Öl-Funde in der Ostsee: Usedom-Bewohner fürchten um den Tourismus!
Öl- und Gasfunde vor Usedom: Bedenken über Umwelt und Tourismus in Mecklenburg-Vorpommern. Politische Reaktionen erwartet.

Öl-Funde in der Ostsee: Usedom-Bewohner fürchten um den Tourismus!

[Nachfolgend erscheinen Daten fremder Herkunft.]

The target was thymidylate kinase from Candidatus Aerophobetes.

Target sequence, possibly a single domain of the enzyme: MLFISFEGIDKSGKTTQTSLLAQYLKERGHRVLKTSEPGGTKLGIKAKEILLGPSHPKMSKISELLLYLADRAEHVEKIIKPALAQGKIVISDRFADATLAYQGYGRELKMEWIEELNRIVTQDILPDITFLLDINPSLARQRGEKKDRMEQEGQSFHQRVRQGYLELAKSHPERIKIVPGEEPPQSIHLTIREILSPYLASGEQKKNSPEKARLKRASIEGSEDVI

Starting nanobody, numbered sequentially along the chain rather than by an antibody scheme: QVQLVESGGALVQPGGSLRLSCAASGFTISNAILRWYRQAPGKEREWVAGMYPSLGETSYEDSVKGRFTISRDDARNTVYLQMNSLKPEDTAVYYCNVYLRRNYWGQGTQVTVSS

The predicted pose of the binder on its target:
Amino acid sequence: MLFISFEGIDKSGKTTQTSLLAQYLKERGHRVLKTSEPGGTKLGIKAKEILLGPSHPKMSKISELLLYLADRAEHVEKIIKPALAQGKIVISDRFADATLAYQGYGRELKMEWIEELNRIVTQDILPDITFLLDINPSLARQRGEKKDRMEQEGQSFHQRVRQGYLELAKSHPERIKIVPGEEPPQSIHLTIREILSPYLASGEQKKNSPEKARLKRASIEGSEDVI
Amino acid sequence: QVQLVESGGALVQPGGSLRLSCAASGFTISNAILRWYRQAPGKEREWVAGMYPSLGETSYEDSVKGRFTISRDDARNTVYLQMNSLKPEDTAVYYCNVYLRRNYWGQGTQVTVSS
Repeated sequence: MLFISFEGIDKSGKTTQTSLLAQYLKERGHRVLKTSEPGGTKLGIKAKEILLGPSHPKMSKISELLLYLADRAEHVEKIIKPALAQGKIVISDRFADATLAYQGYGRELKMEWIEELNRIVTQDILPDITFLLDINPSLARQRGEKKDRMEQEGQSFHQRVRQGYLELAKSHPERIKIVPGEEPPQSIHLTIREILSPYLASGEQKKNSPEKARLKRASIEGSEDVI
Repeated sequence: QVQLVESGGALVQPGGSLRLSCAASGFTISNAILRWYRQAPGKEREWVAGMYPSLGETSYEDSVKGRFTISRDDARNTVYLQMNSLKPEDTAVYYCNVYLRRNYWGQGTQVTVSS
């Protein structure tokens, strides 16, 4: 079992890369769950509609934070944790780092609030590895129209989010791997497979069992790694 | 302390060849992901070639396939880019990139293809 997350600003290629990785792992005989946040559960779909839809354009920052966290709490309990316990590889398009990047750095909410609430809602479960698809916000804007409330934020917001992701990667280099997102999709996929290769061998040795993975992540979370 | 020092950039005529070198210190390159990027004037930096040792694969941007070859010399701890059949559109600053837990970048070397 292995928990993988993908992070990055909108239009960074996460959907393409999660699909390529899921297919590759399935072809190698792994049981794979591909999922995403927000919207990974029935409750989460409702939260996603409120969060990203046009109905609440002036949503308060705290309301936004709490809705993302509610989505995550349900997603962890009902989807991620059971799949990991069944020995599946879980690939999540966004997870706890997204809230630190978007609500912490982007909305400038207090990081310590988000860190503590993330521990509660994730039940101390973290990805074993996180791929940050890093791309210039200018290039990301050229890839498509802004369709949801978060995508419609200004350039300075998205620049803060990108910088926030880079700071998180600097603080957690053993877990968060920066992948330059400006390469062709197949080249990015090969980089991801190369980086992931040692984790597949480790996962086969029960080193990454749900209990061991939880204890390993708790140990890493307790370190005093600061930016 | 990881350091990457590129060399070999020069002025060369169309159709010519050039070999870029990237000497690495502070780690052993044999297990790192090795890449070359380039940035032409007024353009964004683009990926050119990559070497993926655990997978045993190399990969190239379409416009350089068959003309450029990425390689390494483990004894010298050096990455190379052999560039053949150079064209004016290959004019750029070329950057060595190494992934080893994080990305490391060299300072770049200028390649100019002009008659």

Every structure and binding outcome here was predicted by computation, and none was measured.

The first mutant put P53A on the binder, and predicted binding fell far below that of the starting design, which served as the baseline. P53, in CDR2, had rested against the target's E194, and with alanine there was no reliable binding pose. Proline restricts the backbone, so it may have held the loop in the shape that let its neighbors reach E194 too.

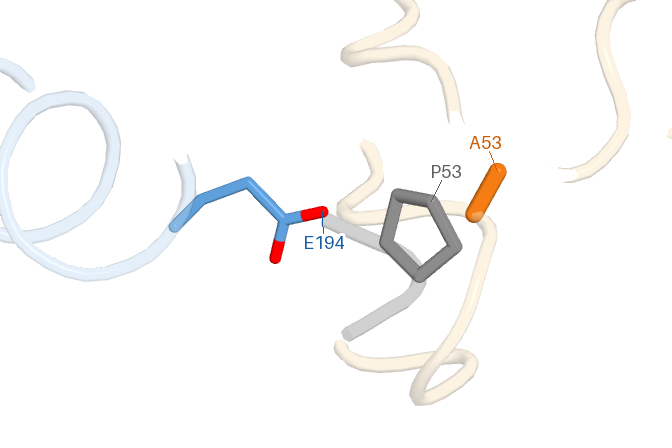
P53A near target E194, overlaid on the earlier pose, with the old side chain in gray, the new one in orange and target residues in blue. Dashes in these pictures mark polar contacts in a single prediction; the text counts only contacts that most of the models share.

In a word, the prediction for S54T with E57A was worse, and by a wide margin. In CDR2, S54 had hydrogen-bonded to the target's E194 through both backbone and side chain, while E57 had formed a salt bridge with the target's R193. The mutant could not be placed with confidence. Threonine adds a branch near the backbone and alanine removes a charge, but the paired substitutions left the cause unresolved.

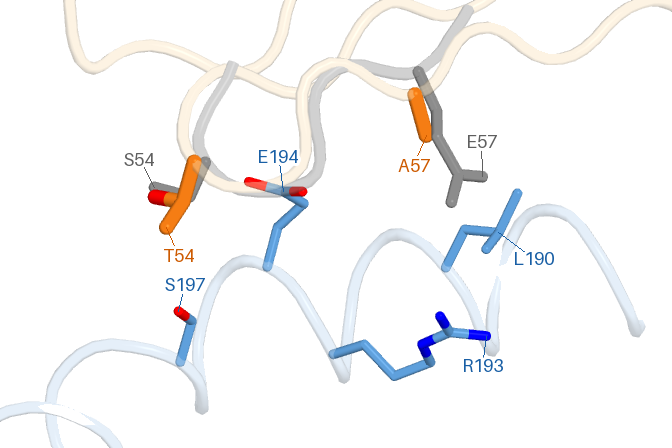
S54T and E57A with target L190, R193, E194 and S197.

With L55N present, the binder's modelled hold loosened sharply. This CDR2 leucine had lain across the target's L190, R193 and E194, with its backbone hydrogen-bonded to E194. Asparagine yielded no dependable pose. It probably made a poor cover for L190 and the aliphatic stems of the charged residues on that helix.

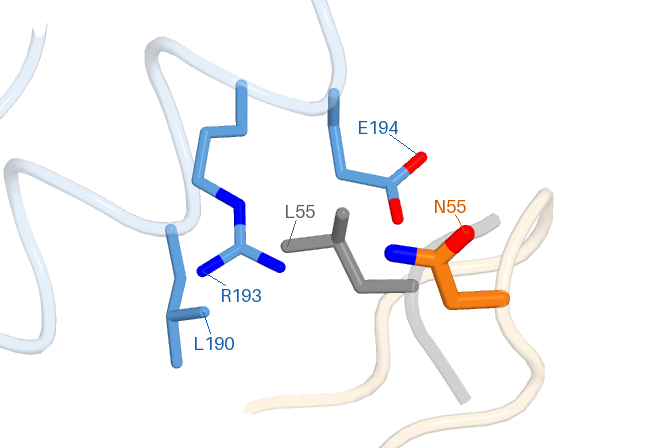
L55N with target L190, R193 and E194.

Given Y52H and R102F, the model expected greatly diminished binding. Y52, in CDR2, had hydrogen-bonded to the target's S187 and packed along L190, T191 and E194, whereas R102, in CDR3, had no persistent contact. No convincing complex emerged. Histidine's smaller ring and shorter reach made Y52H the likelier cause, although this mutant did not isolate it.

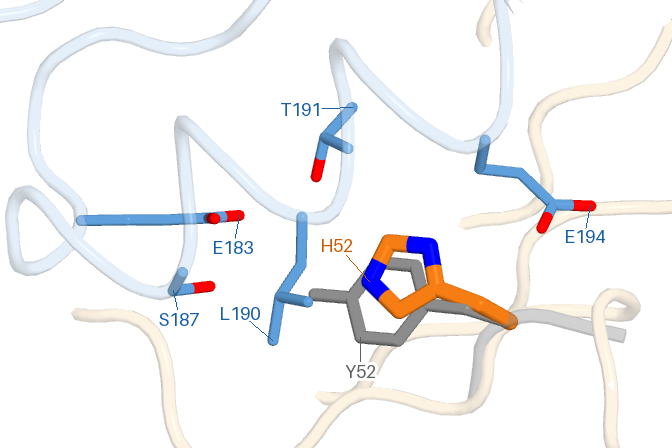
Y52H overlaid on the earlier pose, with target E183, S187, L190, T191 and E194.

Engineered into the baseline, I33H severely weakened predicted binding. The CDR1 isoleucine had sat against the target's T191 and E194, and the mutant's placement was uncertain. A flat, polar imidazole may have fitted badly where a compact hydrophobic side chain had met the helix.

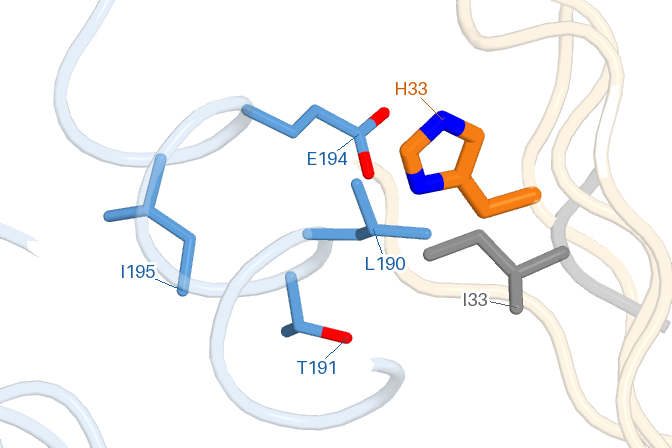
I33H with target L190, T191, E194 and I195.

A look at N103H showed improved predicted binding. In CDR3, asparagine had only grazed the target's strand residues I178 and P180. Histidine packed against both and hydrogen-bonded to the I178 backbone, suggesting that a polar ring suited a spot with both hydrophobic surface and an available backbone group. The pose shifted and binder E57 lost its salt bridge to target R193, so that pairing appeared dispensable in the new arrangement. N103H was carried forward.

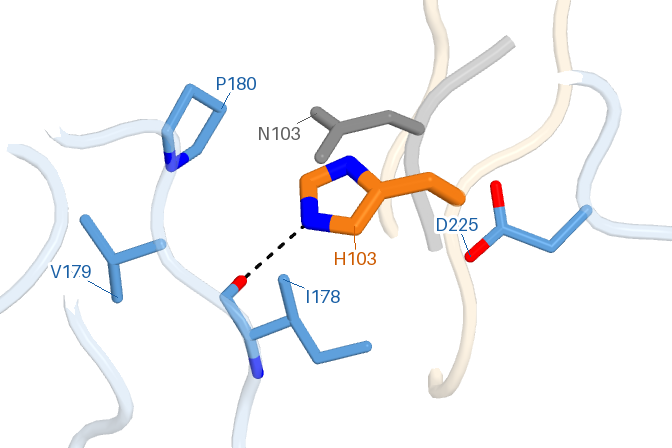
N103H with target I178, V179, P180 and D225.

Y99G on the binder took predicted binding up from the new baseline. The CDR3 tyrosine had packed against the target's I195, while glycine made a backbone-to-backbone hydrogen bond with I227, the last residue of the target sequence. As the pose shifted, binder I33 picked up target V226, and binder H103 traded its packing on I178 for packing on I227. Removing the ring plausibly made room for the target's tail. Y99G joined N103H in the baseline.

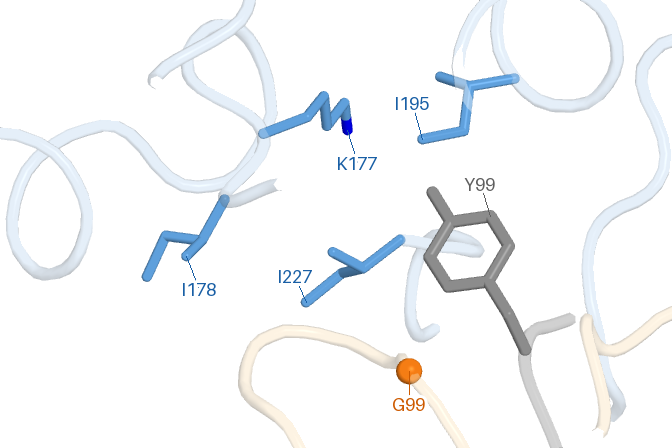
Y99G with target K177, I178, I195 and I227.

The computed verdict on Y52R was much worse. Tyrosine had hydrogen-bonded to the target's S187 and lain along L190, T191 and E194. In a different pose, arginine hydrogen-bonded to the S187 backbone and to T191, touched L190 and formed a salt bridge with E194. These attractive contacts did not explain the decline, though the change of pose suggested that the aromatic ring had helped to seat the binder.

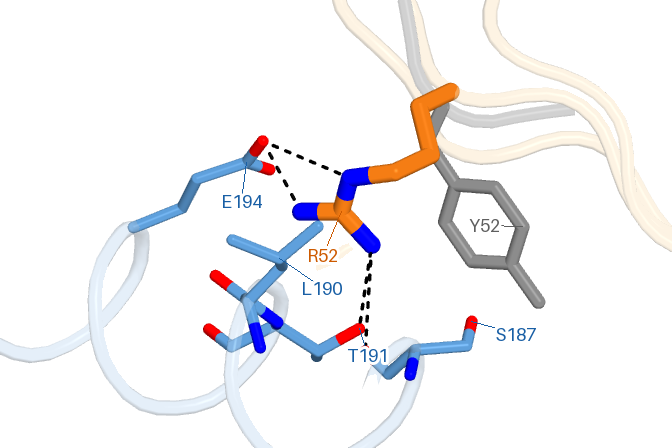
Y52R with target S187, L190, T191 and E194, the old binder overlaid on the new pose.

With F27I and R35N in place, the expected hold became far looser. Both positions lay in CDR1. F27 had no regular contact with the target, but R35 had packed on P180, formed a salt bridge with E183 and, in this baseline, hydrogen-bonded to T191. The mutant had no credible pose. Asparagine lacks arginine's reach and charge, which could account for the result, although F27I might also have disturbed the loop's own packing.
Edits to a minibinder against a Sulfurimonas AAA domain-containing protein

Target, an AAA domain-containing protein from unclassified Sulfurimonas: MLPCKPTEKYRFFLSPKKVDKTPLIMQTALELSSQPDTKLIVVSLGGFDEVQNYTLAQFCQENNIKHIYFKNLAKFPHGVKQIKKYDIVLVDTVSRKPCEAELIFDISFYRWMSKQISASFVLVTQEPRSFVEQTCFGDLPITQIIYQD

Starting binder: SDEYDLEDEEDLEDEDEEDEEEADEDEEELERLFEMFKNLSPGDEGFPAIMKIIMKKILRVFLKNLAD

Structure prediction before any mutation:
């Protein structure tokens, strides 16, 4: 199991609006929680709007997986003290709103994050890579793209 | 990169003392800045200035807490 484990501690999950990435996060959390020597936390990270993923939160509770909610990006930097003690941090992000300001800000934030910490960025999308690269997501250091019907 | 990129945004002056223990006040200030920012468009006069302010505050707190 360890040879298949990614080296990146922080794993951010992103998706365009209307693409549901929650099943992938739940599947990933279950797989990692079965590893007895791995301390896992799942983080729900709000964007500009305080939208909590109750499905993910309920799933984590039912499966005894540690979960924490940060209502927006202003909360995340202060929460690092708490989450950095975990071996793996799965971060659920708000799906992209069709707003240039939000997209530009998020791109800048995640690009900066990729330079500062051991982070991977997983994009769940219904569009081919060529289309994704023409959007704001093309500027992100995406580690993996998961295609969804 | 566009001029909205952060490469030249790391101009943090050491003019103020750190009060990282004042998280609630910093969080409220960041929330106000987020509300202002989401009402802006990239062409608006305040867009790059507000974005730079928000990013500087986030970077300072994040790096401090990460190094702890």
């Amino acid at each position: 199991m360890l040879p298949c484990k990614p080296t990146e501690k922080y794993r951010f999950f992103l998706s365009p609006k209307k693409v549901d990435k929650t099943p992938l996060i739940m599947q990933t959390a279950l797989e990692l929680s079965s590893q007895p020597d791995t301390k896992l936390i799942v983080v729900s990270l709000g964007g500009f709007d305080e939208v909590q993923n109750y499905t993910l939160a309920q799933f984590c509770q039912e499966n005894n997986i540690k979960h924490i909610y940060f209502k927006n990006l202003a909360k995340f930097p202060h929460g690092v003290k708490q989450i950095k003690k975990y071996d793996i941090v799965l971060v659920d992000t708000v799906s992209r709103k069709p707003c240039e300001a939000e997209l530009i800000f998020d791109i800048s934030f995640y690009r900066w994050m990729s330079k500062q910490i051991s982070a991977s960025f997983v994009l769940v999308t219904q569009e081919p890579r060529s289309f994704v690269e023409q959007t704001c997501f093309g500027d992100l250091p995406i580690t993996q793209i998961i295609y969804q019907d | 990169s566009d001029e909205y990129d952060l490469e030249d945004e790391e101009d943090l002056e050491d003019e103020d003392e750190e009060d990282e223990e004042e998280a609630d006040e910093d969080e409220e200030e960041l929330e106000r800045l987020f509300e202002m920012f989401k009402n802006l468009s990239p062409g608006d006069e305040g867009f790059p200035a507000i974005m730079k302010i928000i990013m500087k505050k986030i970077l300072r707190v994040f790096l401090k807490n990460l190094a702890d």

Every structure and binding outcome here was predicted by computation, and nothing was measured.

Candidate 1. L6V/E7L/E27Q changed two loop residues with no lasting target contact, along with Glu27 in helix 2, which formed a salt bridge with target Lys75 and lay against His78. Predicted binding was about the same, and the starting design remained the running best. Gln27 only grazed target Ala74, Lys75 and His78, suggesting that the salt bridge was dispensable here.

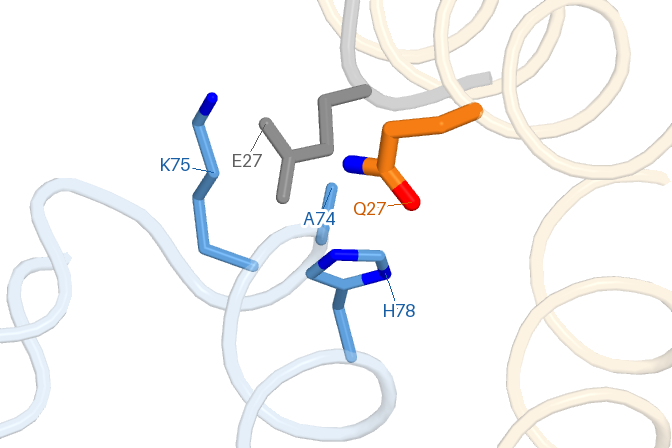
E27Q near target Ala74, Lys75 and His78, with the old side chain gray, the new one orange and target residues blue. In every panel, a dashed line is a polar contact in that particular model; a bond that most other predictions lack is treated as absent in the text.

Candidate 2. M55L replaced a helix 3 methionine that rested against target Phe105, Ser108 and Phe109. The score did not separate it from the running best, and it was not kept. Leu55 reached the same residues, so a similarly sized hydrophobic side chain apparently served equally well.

In den vergangenen Wochen hat die Entdeckung eines neuen Öl- und Gasvorkommens vor der polnischen Küste, nahe der beliebten Ferieninsel Usedom, für reichlich Gesprächsstoff gesorgt. Eine kanadische Firma, Central European Petroleum (CEP), hat während Probebohrungen in der Nähe von Swinemünde ein größeres Vorkommen entdeckt. Schätzungen zufolge könnten dort rund 22 Millionen Tonnen Öl lagern. Dies wirft nicht nur Fragen zur Energiepolitik auf, sondern auch zur Zukunft des Tourismus in der Region, die die Hauptwirtschaftsquelle Usedom ist. Laut MDR ist dies nicht die erste Berührung der Region mit der Ölindustrie; bereits in den 1960er Jahren wurde hier Erdöl gefördert, stets ohne die Zustimmung Polens.
Das Missfallen ist groß, insbesondere auf der deutschen Seite: Umweltminister Till Backhaus aus Mecklenburg-Vorpommern äußert scharfe Kritik an den geplanten Öl- und Gasbohrungen. Er befürchtet, dass der Tourismus durch die möglicherweise entstehenden Bohrtürme und die Industrialisierung der Küste stark beeinträchtigt werden könnte. Hoteliers und Urlauber auf Usedom sind ebenfalls besorgt über die Auswirkungen auf die natürliche Schönheit der Region. “Ein wirtschaftliches Desaster” ist Backhaus’ pessimistisches Urteil, sollte die Bohrungspläne weiterverfolgt werden.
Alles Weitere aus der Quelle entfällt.